> _ASSIGNED TASK_:
Using the listing below, please count the lines that contain the string "isoleucine". Only the number is wanted.

── DATA ──

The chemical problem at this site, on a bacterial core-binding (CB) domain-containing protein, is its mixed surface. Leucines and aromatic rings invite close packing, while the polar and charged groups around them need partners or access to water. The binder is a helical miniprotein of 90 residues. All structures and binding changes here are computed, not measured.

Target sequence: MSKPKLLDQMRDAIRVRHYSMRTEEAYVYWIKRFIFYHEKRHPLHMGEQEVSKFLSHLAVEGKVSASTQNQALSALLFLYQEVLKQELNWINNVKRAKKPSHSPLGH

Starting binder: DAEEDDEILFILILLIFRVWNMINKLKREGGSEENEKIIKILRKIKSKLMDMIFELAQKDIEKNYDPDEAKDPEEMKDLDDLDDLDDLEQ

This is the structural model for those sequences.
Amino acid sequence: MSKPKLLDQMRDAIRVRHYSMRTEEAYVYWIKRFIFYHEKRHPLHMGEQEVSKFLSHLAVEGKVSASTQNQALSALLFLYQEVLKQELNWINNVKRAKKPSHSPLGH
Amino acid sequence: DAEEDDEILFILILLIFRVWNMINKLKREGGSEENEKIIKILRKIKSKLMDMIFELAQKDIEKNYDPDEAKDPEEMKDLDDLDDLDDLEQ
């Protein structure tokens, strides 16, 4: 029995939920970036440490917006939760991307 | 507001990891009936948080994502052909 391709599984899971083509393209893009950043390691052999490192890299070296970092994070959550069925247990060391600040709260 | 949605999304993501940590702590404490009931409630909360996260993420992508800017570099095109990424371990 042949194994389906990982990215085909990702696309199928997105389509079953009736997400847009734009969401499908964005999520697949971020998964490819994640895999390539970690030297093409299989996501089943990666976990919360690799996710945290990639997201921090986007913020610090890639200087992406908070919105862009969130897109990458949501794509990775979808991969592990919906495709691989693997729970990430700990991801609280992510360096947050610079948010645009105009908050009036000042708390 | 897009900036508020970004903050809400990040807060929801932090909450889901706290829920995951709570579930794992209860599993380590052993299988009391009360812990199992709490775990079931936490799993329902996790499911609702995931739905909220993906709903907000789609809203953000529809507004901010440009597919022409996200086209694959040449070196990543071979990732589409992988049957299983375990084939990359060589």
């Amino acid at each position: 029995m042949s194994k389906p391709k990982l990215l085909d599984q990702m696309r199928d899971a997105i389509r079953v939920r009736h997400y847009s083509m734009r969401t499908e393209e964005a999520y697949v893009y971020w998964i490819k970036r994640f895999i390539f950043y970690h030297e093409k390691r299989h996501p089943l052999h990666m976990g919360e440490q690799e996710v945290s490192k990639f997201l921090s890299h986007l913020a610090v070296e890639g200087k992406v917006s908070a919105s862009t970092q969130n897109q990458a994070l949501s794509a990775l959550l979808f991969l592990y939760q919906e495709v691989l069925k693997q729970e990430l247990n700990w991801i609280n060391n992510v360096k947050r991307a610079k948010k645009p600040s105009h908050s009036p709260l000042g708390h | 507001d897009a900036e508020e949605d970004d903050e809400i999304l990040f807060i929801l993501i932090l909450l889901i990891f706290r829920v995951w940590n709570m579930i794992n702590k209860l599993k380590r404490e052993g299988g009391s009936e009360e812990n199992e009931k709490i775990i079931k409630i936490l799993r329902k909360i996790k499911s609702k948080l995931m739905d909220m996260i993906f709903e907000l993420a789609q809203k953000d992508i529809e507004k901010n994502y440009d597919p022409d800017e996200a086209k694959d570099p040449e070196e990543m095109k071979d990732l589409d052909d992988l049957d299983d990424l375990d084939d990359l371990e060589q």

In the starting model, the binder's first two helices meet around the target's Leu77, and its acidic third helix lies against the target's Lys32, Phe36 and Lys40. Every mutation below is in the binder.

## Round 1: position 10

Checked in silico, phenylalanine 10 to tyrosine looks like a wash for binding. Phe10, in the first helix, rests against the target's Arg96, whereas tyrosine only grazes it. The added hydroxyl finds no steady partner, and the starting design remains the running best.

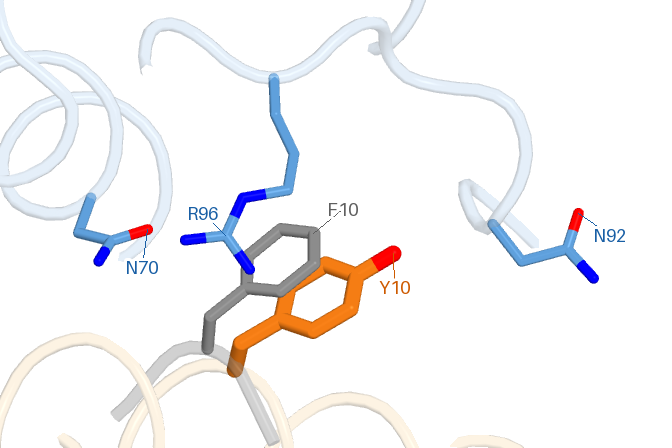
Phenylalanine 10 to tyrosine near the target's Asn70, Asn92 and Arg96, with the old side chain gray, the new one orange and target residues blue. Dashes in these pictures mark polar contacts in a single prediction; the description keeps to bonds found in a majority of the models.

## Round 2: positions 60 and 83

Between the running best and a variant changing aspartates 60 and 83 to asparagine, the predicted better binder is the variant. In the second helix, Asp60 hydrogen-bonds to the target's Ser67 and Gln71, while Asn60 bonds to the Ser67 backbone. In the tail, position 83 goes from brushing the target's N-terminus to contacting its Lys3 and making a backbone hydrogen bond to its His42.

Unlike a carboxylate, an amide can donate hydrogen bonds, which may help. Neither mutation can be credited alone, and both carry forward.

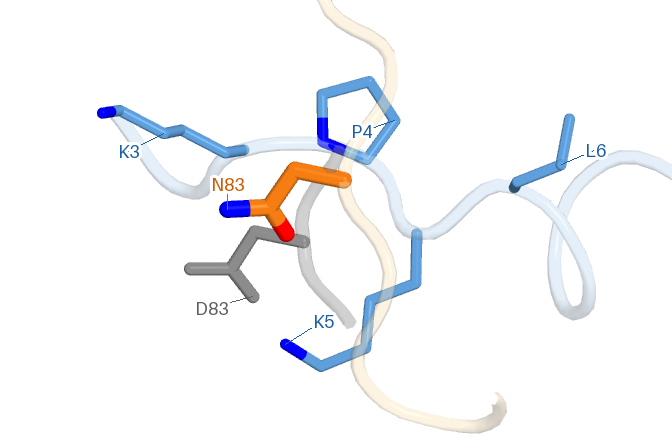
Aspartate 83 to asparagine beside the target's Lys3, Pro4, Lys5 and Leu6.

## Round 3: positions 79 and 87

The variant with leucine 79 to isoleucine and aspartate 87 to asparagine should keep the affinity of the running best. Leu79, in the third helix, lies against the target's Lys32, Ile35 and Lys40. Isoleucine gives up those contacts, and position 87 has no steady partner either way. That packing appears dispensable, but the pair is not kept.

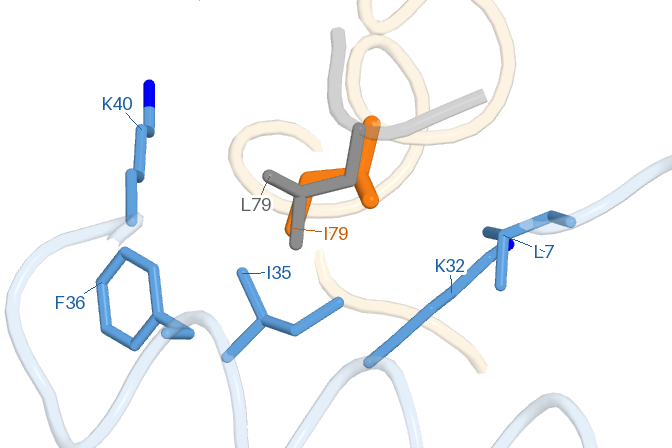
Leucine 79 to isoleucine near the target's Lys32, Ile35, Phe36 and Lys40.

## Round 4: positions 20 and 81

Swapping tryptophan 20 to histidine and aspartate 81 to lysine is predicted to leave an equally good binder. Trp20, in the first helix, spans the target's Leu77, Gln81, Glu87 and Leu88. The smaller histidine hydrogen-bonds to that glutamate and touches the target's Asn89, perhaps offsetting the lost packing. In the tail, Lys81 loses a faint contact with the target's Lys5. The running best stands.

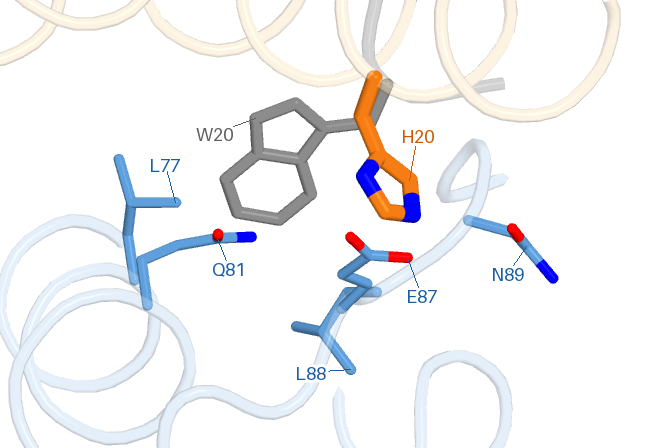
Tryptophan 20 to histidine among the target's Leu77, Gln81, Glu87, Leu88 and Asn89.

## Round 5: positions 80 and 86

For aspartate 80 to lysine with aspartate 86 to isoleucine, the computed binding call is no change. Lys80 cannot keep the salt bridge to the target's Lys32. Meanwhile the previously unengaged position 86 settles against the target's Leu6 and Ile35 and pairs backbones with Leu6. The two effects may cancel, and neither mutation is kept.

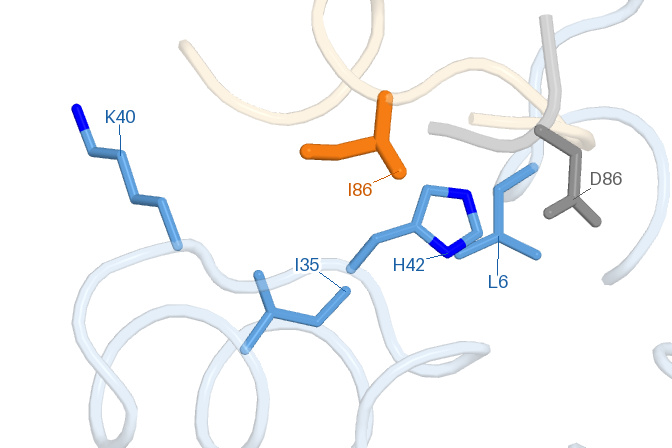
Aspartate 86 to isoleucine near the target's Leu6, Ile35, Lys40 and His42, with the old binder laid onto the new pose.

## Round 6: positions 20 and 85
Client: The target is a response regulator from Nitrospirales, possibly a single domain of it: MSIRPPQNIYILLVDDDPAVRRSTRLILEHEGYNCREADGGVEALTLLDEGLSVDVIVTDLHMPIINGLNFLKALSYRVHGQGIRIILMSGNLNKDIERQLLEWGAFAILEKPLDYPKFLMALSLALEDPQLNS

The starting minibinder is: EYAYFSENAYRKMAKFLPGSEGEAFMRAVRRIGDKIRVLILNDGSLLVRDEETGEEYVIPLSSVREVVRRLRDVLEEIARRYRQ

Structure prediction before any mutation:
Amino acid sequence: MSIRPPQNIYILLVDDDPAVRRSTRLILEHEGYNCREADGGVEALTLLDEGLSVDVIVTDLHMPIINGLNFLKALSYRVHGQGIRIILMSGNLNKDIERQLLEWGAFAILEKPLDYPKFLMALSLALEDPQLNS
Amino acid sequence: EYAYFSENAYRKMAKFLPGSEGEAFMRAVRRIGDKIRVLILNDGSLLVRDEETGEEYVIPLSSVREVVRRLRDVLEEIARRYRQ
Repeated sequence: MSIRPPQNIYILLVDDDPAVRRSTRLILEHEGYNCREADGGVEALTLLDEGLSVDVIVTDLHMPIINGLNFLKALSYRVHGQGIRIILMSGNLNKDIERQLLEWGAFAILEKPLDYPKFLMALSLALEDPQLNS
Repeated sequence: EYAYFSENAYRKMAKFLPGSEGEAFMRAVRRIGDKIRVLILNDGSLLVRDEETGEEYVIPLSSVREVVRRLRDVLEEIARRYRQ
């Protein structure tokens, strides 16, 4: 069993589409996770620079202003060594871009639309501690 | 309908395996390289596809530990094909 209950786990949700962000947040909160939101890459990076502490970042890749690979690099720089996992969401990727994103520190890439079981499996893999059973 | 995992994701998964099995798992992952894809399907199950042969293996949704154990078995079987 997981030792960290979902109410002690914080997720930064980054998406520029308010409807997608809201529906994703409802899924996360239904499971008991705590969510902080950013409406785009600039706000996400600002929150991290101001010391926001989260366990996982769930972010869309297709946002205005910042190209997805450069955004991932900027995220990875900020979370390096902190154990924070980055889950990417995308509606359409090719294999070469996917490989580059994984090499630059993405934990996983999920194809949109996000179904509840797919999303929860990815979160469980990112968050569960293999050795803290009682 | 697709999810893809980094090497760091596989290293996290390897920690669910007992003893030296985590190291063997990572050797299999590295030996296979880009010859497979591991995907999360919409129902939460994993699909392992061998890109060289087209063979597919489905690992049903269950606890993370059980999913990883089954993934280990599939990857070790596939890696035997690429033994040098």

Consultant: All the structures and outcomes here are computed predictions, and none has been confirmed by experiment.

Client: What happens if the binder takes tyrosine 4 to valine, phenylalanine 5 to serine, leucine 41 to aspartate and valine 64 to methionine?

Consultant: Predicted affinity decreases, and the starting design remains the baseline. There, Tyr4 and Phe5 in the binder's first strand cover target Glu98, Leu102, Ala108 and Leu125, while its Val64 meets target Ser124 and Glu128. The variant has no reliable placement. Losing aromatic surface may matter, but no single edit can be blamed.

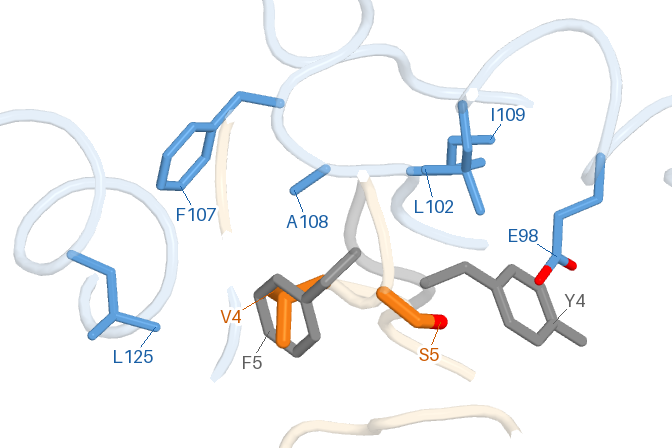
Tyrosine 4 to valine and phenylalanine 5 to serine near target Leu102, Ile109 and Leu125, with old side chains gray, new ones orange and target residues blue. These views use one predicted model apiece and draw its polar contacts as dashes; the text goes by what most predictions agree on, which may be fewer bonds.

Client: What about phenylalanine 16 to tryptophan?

───

> _RESPONSE TO THE TASK_:
4